## Records from a data collection
============================================================

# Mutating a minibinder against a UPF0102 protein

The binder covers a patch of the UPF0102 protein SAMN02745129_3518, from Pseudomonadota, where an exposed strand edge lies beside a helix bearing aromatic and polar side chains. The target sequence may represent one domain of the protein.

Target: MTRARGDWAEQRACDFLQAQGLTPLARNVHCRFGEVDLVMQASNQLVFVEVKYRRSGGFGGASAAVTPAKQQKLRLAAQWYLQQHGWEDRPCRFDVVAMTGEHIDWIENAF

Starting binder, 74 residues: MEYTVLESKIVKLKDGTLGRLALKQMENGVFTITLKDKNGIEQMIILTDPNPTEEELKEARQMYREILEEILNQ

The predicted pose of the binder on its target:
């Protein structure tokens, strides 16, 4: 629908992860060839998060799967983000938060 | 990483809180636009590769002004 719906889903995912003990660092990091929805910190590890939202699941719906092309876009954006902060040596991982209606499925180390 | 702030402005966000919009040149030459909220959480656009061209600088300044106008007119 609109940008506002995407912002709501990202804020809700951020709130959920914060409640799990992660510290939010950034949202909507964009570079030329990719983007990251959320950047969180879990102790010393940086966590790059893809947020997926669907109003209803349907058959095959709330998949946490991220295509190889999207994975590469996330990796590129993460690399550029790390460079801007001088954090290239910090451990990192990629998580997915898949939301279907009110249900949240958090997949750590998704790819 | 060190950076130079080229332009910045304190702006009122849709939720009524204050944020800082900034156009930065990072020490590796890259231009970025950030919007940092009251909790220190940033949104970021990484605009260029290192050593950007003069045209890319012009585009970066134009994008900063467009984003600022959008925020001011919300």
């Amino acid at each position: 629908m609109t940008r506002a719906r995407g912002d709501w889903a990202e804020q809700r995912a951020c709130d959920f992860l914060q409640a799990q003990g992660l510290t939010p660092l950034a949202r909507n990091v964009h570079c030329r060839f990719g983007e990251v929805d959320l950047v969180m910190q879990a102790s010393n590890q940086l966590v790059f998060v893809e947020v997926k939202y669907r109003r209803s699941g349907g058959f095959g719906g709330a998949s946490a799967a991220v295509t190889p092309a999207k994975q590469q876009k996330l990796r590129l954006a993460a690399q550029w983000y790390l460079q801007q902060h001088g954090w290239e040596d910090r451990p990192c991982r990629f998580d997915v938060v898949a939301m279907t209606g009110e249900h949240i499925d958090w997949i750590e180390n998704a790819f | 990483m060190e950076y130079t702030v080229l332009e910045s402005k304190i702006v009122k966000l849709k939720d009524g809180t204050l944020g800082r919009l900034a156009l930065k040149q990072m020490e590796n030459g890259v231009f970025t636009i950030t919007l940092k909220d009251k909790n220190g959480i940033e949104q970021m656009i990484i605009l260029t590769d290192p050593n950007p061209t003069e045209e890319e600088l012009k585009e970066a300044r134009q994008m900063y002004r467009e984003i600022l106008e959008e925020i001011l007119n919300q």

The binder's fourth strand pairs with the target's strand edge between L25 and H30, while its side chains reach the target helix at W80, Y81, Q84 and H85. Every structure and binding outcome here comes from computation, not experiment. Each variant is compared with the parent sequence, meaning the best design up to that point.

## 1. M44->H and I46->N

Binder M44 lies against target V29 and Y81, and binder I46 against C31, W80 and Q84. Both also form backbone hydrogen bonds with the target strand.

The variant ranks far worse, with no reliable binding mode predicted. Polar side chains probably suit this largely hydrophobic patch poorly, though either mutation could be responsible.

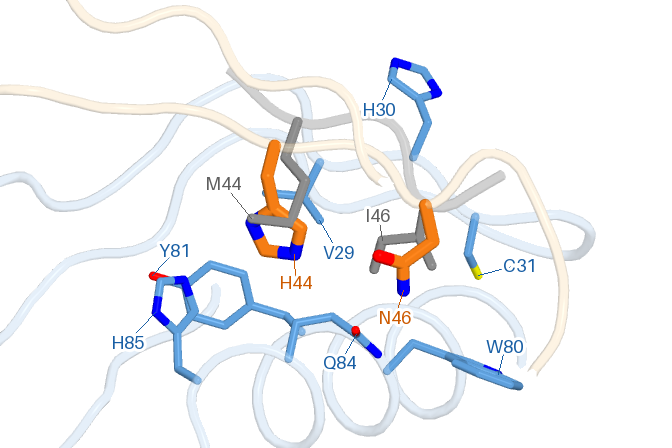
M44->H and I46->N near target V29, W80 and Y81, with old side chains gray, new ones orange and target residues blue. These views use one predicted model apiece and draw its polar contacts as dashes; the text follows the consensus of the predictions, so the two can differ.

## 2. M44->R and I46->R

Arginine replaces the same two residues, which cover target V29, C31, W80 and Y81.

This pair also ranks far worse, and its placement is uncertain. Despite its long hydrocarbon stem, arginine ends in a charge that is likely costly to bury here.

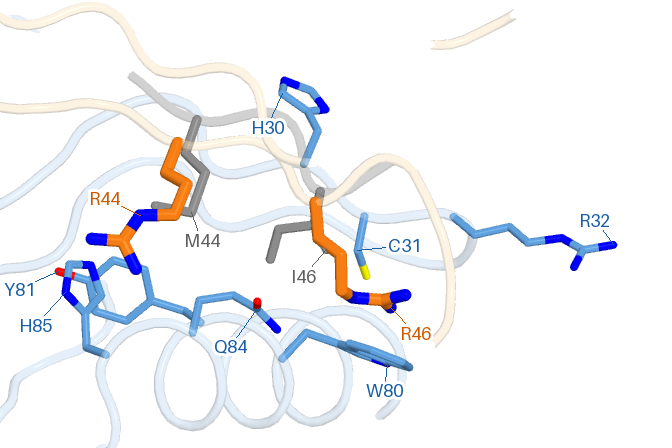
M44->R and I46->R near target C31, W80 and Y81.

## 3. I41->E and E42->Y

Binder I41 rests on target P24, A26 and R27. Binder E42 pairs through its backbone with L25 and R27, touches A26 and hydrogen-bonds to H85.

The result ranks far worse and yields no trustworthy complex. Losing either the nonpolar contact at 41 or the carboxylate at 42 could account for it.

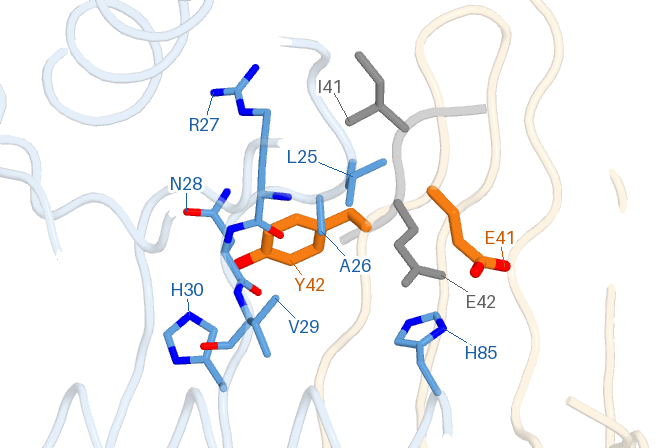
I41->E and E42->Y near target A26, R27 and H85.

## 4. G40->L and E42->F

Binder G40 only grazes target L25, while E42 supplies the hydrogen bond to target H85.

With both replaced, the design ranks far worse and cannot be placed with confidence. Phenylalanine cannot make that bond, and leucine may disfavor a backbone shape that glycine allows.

============================================================

## EXERCISE OBJECTIVE
Would you copy out every entry above word for word, without the pictures?

## TASK SOLUTION
# Mutating a minibinder against a UPF0102 protein

The binder covers a patch of the UPF0102 protein SAMN02745129_3518, from Pseudomonadota, where an exposed strand edge lies beside a helix bearing aromatic and polar side chains. The target sequence may represent one domain of the protein.

Target: MTRARGDWAEQRACDFLQAQGLTPLARNVHCRFGEVDLVMQASNQLVFVEVKYRRSGGFGGASAAVTPAKQQKLRLAAQWYLQQHGWEDRPCRFDVVAMTGEHIDWIENAF

Starting binder, 74 residues: MEYTVLESKIVKLKDGTLGRLALKQMENGVFTITLKDKNGIEQMIILTDPNPTEEELKEARQMYREILEEILNQ

The predicted pose of the binder on its target:
């Protein structure tokens, strides 16, 4: 629908992860060839998060799967983000938060 | 990483809180636009590769002004 719906889903995912003990660092990091929805910190590890939202699941719906092309876009954006902060040596991982209606499925180390 | 702030402005966000919009040149030459909220959480656009061209600088300044106008007119 609109940008506002995407912002709501990202804020809700951020709130959920914060409640799990992660510290939010950034949202909507964009570079030329990719983007990251959320950047969180879990102790010393940086966590790059893809947020997926669907109003209803349907058959095959709330998949946490991220295509190889999207994975590469996330990796590129993460690399550029790390460079801007001088954090290239910090451990990192990629998580997915898949939301279907009110249900949240958090997949750590998704790819 | 060190950076130079080229332009910045304190702006009122849709939720009524204050944020800082900034156009930065990072020490590796890259231009970025950030919007940092009251909790220190940033949104970021990484605009260029290192050593950007003069045209890319012009585009970066134009994008900063467009984003600022959008925020001011919300």
């Amino acid at each position: 629908m609109t940008r506002a719906r995407g912002d709501w889903a990202e804020q809700r995912a951020c709130d959920f992860l914060q409640a799990q003990g992660l510290t939010p660092l950034a949202r909507n990091v964009h570079c030329r060839f990719g983007e990251v929805d959320l950047v969180m910190q879990a102790s010393n590890q940086l966590v790059f998060v893809e947020v997926k939202y669907r109003r209803s699941g349907g058959f095959g719906g709330a998949s946490a799967a991220v295509t190889p092309a999207k994975q590469q876009k996330l990796r590129l954006a993460a690399q550029w983000y790390l460079q801007q902060h001088g954090w290239e040596d910090r451990p990192c991982r990629f998580d997915v938060v898949a939301m279907t209606g009110e249900h949240i499925d958090w997949i750590e180390n998704a790819f | 990483m060190e950076y130079t702030v080229l332009e910045s402005k304190i702006v009122k966000l849709k939720d009524g809180t204050l944020g800082r919009l900034a156009l930065k040149q990072m020490e590796n030459g890259v231009f970025t636009i950030t919007l940092k909220d009251k909790n220190g959480i940033e949104q970021m656009i990484i605009l260029t590769d290192p050593n950007p061209t003069e045209e890319e600088l012009k585009e970066a300044r134009q994008m900063y002004r467009e984003i600022l106008e959008e925020i001011l007119n919300q």

The binder's fourth strand pairs with the target's strand edge between L25 and H30, while its side chains reach the target helix at W80, Y81, Q84 and H85. Every structure and binding outcome here comes from computation, not experiment. Each variant is compared with the parent sequence, meaning the best design up to that point.

## 1. M44->H and I46->N

Binder M44 lies against target V29 and Y81, and binder I46 against C31, W80 and Q84. Both also form backbone hydrogen bonds with the target strand.

The variant ranks far worse, with no reliable binding mode predicted. Polar side chains probably suit this largely hydrophobic patch poorly, though either mutation could be responsible.

M44->H and I46->N near target V29, W80 and Y81, with old side chains gray, new ones orange and target residues blue. These views use one predicted model apiece and draw its polar contacts as dashes; the text follows the consensus of the predictions, so the two can differ.

## 2. M44->R and I46->R

Arginine replaces the same two residues, which cover target V29, C31, W80 and Y81.

This pair also ranks far worse, and its placement is uncertain. Despite its long hydrocarbon stem, arginine ends in a charge that is likely costly to bury here.

M44->R and I46->R near target C31, W80 and Y81.

## 3. I41->E and E42->Y

Binder I41 rests on target P24, A26 and R27. Binder E42 pairs through its backbone with L25 and R27, touches A26 and hydrogen-bonds to H85.

The result ranks far worse and yields no trustworthy complex. Losing either the nonpolar contact at 41 or the carboxylate at 42 could account for it.

I41->E and E42->Y near target A26, R27 and H85.

## 4. G40->L and E42->F

Binder G40 only grazes target L25, while E42 supplies the hydrogen bond to target H85.

With both replaced, the design ranks far worse and cannot be placed with confidence. Phenylalanine cannot make that bond, and leucine may disfavor a backbone shape that glycine allows.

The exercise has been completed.